Information supplied:
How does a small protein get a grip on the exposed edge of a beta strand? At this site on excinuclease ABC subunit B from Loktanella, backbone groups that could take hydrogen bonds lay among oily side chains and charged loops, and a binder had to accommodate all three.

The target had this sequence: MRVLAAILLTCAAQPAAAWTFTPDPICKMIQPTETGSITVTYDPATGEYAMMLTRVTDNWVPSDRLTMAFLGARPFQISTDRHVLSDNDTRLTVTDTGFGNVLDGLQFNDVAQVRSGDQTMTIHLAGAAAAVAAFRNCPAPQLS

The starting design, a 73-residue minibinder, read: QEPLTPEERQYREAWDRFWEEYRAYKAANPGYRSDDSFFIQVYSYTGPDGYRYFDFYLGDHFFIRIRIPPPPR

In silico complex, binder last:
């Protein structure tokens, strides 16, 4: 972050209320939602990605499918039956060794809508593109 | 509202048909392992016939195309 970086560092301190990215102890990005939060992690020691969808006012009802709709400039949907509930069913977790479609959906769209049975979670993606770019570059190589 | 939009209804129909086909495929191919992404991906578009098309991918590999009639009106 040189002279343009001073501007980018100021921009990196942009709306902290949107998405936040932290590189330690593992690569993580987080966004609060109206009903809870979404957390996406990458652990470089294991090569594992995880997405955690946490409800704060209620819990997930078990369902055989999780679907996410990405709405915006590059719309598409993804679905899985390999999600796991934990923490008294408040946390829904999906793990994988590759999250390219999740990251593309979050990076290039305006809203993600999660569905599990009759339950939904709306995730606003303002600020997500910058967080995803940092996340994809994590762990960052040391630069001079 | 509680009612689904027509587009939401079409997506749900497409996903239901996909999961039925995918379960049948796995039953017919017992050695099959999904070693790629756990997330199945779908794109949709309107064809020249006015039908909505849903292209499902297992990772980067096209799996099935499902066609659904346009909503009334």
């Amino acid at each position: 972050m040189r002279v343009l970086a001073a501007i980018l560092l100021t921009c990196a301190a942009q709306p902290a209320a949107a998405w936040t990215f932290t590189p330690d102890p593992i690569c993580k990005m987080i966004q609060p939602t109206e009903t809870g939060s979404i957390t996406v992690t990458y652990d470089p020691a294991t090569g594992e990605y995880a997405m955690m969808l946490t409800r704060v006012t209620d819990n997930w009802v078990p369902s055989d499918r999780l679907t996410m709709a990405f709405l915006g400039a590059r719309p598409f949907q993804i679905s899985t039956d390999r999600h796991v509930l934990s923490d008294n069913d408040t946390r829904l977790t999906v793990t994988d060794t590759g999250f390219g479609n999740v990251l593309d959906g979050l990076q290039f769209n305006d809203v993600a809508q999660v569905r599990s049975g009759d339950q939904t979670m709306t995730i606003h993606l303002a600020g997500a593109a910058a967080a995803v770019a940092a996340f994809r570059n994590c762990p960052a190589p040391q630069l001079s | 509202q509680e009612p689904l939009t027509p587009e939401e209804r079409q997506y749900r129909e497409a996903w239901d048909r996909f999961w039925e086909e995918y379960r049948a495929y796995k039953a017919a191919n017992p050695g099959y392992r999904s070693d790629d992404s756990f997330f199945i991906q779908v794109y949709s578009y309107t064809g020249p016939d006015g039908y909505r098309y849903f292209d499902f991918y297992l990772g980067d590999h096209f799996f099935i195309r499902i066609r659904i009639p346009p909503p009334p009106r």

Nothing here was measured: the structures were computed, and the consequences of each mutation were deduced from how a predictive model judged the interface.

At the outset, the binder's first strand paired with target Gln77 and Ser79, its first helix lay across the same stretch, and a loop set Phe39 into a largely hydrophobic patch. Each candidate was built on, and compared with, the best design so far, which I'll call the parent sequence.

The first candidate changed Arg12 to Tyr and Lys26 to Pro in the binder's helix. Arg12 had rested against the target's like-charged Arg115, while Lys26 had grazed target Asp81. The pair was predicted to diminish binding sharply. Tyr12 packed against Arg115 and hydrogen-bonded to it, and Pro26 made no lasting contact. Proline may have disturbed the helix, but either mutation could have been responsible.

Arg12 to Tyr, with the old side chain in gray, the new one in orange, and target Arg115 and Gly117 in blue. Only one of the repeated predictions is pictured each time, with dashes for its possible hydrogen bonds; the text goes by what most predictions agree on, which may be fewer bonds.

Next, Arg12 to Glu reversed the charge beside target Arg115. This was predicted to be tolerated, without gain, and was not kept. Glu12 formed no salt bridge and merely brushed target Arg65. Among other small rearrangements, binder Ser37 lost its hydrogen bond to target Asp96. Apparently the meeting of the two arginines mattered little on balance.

Required work: The word "could" may appear in several lines of the data; copy every line where it does.

Solution to this task:
How does a small protein get a grip on the exposed edge of a beta strand? At this site on excinuclease ABC subunit B from Loktanella, backbone groups that could take hydrogen bonds lay among oily side chains and charged loops, and a binder had to accommodate all three.
The first candidate changed Arg12 to Tyr and Lys26 to Pro in the binder's helix. Arg12 had rested against the target's like-charged Arg115, while Lys26 had grazed target Asp81. The pair was predicted to diminish binding sharply. Tyr12 packed against Arg115 and hydrogen-bonded to it, and Pro26 made no lasting contact. Proline may have disturbed the helix, but either mutation could have been responsible.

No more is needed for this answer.